WHAT YOU ARE ASKED TO DO = The answer must consist of every line below that contains the word "arginine".

(DATA TO USE begins)

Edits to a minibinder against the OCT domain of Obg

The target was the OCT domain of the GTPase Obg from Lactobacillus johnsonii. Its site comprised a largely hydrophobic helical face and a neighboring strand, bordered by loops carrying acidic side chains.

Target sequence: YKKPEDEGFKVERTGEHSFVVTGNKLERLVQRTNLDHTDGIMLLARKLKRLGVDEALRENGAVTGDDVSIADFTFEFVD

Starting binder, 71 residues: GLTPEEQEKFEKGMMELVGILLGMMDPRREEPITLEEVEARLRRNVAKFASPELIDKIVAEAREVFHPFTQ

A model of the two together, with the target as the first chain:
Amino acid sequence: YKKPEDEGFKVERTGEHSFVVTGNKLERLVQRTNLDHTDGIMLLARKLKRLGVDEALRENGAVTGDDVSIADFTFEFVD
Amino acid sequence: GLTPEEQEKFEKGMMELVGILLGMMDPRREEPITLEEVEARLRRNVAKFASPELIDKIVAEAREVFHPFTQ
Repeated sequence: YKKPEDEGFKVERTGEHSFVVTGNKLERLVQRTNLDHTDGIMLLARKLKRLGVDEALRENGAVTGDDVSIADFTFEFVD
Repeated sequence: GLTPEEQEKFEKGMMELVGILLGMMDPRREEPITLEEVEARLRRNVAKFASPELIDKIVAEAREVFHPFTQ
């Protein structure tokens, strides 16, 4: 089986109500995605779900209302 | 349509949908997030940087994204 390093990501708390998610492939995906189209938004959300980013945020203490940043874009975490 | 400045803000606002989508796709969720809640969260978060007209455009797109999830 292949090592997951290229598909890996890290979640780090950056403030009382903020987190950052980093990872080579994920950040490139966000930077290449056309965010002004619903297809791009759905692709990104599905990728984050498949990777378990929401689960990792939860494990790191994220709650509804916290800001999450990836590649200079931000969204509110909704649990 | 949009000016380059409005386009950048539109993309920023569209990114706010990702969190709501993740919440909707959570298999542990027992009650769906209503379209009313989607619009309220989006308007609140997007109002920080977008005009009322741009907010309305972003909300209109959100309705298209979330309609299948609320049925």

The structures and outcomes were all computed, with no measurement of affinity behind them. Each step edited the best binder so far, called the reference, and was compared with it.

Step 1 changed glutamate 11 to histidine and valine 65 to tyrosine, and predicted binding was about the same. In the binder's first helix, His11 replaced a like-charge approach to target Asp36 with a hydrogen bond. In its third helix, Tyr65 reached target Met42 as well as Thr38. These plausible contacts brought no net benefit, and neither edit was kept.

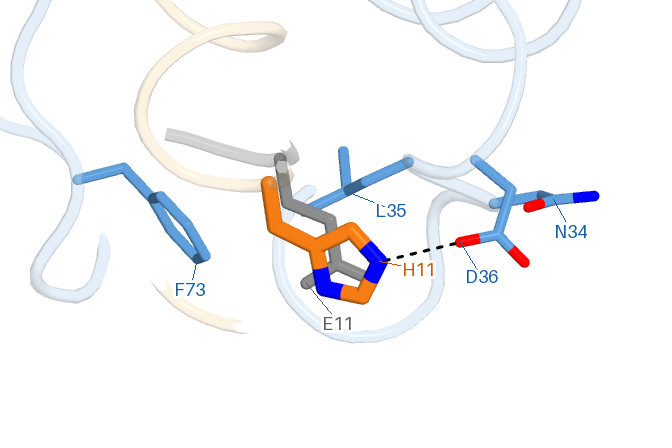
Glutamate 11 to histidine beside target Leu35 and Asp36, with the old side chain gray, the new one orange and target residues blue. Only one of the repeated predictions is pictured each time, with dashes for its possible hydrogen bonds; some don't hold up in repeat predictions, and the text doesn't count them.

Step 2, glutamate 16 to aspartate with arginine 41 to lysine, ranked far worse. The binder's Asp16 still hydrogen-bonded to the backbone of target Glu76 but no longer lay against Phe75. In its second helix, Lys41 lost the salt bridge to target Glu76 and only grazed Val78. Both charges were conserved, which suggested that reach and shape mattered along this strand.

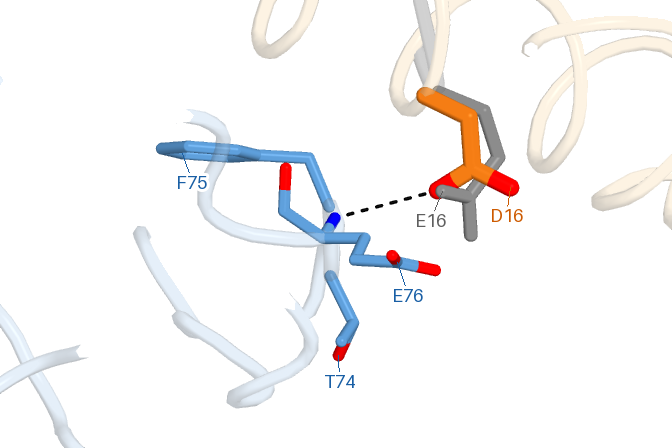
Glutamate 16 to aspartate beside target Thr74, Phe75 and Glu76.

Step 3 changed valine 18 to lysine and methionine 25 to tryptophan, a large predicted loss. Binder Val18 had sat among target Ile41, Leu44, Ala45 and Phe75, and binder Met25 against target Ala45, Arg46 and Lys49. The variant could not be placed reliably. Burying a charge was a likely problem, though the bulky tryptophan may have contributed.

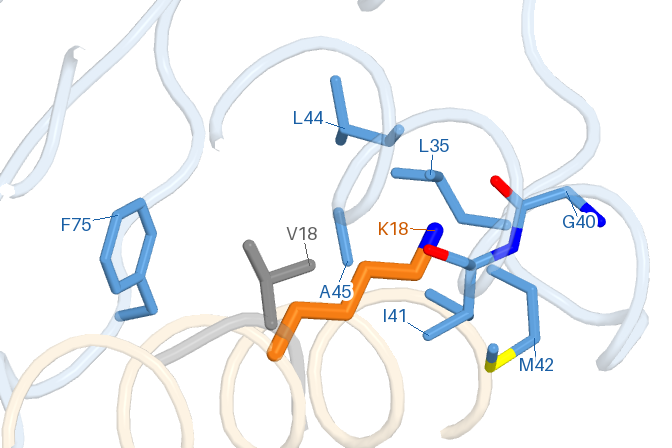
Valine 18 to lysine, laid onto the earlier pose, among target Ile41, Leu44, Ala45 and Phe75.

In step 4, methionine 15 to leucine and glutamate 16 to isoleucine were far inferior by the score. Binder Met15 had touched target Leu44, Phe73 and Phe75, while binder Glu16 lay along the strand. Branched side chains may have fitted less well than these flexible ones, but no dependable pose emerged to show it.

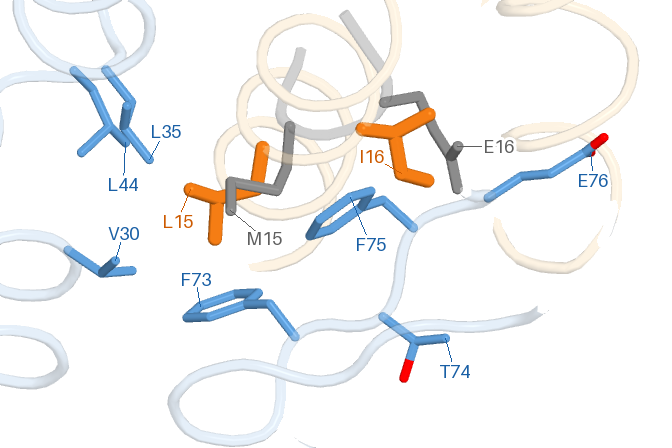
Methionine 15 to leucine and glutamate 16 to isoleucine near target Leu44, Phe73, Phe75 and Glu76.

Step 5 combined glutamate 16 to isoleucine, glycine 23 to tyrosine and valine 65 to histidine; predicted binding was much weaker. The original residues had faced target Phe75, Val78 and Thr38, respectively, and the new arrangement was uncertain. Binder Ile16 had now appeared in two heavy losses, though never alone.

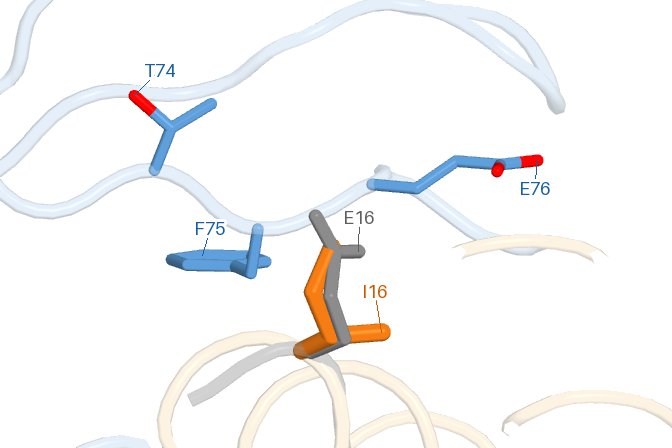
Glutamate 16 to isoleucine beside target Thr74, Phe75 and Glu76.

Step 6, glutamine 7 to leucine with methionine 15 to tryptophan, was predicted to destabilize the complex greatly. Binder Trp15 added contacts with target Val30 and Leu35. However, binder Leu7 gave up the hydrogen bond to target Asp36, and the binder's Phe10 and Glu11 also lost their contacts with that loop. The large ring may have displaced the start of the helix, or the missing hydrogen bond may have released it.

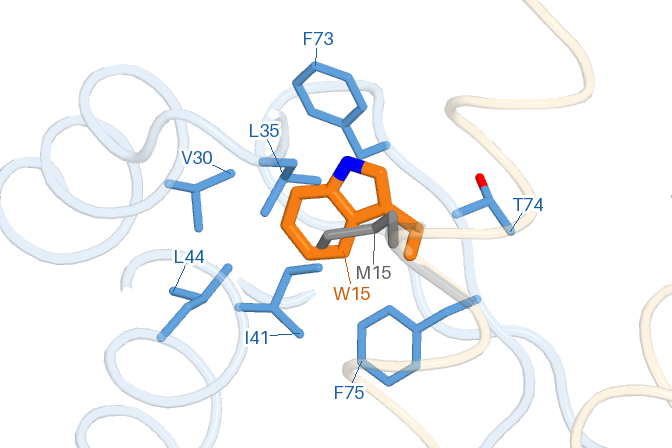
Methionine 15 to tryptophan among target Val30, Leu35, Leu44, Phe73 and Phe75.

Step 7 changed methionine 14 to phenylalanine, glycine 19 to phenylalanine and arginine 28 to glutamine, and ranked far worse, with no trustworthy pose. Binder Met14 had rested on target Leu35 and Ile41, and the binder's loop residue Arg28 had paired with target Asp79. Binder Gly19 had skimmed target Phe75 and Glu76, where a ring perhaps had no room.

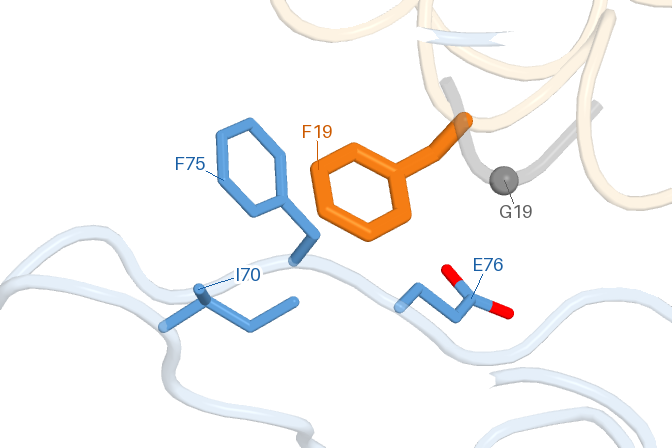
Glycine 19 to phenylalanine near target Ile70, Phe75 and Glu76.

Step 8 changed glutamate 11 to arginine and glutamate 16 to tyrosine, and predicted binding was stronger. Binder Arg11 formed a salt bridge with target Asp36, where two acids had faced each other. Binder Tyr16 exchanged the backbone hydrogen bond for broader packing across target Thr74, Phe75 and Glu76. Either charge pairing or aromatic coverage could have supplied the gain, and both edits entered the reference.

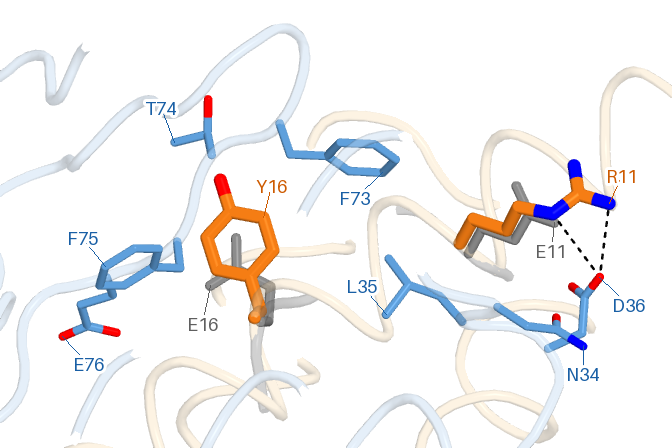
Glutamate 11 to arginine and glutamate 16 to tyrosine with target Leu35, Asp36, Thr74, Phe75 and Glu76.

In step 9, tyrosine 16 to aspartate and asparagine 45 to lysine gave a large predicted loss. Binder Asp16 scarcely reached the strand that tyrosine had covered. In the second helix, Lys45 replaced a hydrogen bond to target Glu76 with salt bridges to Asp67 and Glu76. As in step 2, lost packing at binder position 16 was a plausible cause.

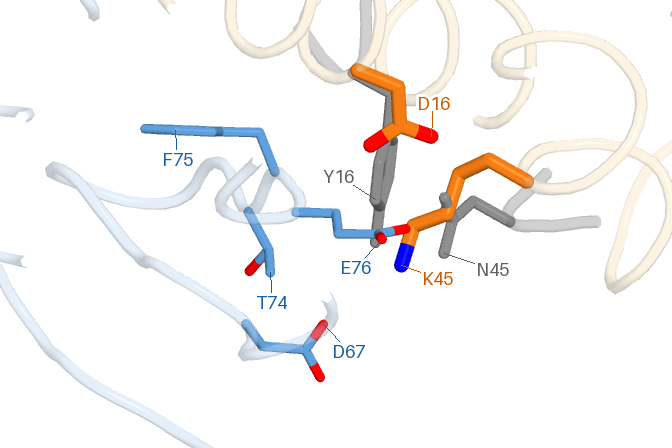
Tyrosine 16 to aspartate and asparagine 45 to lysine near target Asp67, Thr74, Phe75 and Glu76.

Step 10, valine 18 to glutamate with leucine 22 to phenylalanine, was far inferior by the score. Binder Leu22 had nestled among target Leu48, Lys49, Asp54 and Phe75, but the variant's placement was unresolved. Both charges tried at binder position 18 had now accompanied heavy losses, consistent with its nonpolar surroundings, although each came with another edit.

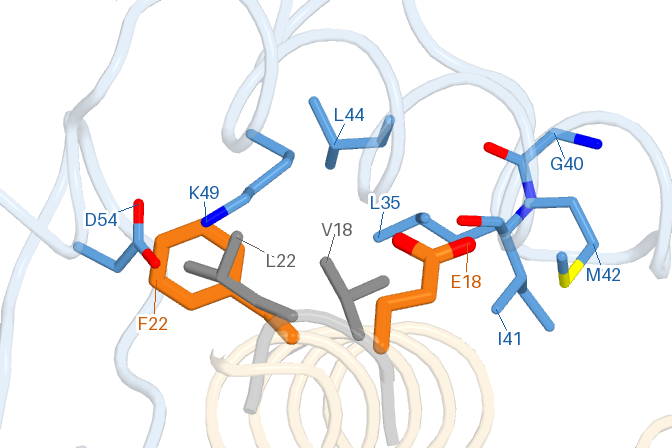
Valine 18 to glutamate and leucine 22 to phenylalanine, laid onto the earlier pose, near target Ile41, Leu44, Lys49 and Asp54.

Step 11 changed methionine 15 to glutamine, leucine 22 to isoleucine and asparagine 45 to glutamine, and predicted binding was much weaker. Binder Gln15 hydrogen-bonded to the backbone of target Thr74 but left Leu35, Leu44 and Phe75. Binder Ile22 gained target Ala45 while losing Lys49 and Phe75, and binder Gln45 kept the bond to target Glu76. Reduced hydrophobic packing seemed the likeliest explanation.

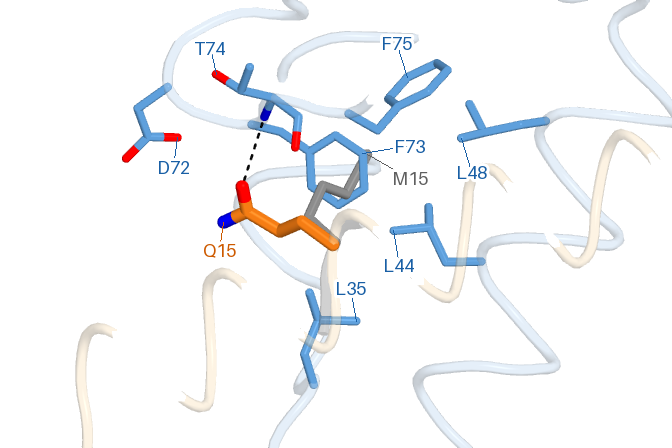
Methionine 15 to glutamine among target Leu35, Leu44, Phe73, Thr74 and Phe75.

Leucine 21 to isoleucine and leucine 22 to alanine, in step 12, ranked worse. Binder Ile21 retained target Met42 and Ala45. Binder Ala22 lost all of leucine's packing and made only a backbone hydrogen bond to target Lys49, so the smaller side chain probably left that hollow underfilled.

(DATA TO USE ends)

YOUR SOLUTION =
Step 2, glutamate 16 to aspartate with arginine 41 to lysine, ranked far worse. The binder's Asp16 still hydrogen-bonded to the backbone of target Glu76 but no longer lay against Phe75. In its second helix, Lys41 lost the salt bridge to target Glu76 and only grazed Val78. Both charges were conserved, which suggested that reach and shape mattered along this strand.
Step 7 changed methionine 14 to phenylalanine, glycine 19 to phenylalanine and arginine 28 to glutamine, and ranked far worse, with no trustworthy pose. Binder Met14 had rested on target Leu35 and Ile41, and the binder's loop residue Arg28 had paired with target Asp79. Binder Gly19 had skimmed target Phe75 and Glu76, where a ring perhaps had no room.
Step 8 changed glutamate 11 to arginine and glutamate 16 to tyrosine, and predicted binding was stronger. Binder Arg11 formed a salt bridge with target Asp36, where two acids had faced each other. Binder Tyr16 exchanged the backbone hydrogen bond for broader packing across target Thr74, Phe75 and Glu76. Either charge pairing or aromatic coverage could have supplied the gain, and both edits entered the reference.
Glutamate 11 to arginine and glutamate 16 to tyrosine with target Leu35, Asp36, Thr74, Phe75 and Glu76.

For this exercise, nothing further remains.